Data for analysis section start

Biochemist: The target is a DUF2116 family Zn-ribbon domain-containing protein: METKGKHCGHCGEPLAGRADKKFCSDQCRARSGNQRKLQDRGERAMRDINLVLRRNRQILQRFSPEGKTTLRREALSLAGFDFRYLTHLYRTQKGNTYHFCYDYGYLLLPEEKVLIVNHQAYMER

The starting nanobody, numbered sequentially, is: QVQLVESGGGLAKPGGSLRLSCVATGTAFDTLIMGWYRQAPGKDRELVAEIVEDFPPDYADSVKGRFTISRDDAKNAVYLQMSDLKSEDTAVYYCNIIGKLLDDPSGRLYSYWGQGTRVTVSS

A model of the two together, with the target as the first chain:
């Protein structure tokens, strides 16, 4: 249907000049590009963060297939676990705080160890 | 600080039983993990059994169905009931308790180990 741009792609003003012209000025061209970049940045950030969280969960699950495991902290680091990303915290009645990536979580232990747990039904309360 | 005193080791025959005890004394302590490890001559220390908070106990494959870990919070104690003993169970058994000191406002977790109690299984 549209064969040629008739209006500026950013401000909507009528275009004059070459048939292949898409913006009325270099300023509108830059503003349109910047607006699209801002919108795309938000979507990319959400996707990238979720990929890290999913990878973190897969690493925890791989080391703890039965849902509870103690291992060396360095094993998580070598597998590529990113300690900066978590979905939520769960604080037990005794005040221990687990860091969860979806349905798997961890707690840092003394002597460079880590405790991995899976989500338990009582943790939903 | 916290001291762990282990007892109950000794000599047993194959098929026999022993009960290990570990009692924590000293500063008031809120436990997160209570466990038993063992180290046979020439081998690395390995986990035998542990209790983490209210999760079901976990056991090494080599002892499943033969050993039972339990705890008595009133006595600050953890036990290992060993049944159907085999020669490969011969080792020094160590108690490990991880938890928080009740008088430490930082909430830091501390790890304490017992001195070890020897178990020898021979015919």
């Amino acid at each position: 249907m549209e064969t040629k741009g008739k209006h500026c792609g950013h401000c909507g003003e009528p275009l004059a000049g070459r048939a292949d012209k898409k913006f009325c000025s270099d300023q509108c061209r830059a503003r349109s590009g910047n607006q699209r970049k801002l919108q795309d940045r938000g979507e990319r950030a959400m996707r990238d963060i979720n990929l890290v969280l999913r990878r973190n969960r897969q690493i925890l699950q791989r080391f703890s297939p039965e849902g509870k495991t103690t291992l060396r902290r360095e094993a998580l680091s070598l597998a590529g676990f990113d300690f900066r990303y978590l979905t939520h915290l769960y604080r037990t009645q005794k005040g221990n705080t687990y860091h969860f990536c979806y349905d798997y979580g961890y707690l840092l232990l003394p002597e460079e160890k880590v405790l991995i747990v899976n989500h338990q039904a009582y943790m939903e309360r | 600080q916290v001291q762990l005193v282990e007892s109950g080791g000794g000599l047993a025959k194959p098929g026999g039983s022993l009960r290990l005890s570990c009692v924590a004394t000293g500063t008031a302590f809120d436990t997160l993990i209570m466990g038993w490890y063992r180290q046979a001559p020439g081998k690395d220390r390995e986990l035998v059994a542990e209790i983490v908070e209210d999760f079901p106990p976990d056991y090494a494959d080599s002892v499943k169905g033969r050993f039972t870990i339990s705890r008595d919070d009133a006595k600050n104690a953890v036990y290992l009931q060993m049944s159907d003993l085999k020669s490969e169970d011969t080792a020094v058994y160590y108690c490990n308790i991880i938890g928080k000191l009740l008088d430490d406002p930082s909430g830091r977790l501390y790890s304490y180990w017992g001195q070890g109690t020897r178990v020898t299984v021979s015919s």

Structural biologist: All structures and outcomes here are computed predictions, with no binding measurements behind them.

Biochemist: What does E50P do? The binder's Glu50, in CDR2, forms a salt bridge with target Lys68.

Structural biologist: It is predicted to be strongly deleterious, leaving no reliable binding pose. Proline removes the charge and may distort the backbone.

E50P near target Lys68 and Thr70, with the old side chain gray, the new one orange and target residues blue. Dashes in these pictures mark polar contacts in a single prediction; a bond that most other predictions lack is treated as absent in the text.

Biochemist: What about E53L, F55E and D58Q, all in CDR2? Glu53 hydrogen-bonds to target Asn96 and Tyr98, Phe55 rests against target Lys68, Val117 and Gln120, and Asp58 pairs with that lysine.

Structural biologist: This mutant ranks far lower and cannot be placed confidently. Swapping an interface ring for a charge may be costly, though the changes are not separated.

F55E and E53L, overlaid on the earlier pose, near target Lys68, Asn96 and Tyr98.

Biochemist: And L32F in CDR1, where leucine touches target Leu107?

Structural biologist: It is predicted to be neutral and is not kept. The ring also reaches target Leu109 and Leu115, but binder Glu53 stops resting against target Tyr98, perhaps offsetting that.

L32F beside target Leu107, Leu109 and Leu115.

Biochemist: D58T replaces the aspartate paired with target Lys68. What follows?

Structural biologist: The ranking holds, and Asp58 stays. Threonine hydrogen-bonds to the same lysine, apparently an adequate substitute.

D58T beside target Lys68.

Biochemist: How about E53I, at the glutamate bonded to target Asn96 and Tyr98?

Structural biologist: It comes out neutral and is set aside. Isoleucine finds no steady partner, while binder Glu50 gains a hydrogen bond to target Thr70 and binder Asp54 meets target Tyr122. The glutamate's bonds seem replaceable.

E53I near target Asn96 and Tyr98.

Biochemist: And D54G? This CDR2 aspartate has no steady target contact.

Data for analysis section end

### Task brief
Only lines with the word "ring" are wanted, so copy each one from the records.

### Result of this task
Structural biologist: This mutant ranks far lower and cannot be placed confidently. Swapping an interface ring for a charge may be costly, though the changes are not separated.
Structural biologist: It is predicted to be neutral and is not kept. The ring also reaches target Leu109 and Leu115, but binder Glu53 stops resting against target Tyr98, perhaps offsetting that.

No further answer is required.